Alarming Increase In Children As Young As Five Playing Truant

20/10/2010 11:16 | Updated 22 May 2015

New figures have revealed an alarming increase in children as young as five playing truant from school.

More than 63,00 primary and secondary school children were absent from school on typical days in the autumn and spring terms of 2009/10. More than 4,000 of these were five-year-olds.

The findings reveal that primary school students missed 0.68 per cent of half days, up from 0.65 per cent for the same terms in 2008/09, and 0.52 per cent three years ago in 2006/07.

The figures add up to 22,742 primary aged youngsters missing lessons on a typical school day in 2009/10 compared to 21,751 in 2008/9 and 17,828 in 2006/7.

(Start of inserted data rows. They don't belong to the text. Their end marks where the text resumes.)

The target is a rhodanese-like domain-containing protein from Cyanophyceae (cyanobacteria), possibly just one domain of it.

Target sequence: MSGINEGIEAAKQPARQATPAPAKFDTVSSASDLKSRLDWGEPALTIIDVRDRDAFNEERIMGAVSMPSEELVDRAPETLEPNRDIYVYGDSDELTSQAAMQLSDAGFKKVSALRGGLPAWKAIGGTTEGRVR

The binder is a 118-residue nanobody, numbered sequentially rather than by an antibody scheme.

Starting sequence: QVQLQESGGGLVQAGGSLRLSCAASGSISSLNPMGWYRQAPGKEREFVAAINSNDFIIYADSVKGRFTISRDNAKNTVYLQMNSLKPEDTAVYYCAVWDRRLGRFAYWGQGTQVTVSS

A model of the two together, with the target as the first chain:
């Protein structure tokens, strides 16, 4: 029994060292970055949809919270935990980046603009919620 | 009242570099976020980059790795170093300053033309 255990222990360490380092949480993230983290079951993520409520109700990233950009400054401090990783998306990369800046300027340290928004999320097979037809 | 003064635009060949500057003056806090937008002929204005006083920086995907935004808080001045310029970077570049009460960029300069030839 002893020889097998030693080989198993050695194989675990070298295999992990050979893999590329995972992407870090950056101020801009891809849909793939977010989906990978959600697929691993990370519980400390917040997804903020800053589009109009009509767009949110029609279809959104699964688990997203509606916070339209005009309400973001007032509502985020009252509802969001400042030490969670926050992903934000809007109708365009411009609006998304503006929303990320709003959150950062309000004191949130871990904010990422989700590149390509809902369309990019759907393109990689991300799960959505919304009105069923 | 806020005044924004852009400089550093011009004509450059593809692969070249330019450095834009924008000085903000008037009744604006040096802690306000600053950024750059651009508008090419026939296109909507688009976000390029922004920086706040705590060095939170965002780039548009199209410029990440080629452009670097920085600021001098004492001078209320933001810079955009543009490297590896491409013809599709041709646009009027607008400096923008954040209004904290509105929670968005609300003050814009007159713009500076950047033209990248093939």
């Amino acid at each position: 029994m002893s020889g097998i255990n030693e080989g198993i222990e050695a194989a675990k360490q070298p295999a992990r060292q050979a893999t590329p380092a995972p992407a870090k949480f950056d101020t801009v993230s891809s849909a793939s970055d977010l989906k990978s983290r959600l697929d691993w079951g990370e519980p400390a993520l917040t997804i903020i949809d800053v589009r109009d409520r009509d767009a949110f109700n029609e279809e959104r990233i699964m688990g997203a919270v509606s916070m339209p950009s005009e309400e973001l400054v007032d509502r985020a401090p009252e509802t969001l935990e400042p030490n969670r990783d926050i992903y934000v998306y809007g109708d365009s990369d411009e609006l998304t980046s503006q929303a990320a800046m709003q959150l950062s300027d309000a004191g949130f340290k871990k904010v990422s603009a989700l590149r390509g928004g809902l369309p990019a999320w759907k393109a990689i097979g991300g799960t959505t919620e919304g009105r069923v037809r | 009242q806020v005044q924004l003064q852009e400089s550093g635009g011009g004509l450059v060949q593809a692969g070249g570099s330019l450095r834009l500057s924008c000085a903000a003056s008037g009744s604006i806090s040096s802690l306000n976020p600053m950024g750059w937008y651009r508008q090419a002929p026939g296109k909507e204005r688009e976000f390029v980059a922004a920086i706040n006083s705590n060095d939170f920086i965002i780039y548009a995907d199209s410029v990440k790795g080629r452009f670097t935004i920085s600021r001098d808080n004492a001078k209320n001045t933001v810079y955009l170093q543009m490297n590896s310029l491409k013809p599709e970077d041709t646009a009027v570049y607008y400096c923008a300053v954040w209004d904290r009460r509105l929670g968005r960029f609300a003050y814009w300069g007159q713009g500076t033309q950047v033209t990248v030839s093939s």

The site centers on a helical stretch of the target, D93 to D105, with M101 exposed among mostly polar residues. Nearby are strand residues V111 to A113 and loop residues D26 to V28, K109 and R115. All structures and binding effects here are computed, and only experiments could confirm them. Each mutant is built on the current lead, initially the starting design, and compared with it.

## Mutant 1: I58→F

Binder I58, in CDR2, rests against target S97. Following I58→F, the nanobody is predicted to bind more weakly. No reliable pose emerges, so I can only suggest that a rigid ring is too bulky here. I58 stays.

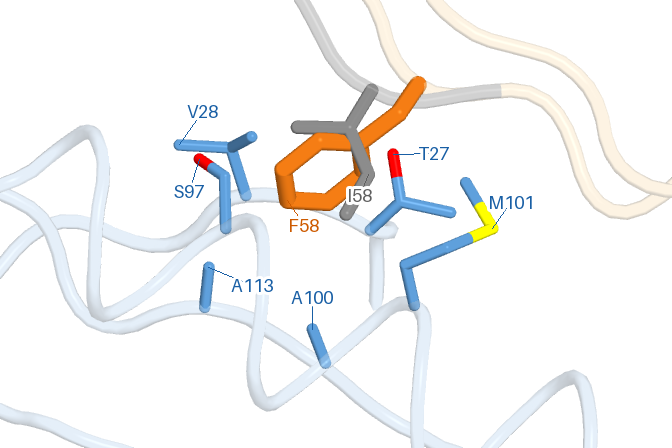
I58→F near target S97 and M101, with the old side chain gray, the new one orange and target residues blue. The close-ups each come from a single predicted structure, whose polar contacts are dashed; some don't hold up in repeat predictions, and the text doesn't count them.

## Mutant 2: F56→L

The figures suggest that even more parents are taking children out of school during term time to enjoy cheaper family holidays.

Statistics already show around 3.9 million days in the autumn and spring term 2009/10 were missed due to family get-aways, with one in four such breaks not being approved by the child's school.

Nick Gibb, the School's Minister, said absenteeism in schools is still too high, despite the report finding a drop overall.

He said: 'It is crucial that children are not missing out on valuable lessons that could leave them vulnerable to falling behind.'

Overall truancy levels in primary and secondary schools has fallen slightly to 1.01 per cent of half days missed, from 1.03 per cent for the same two terms the year before.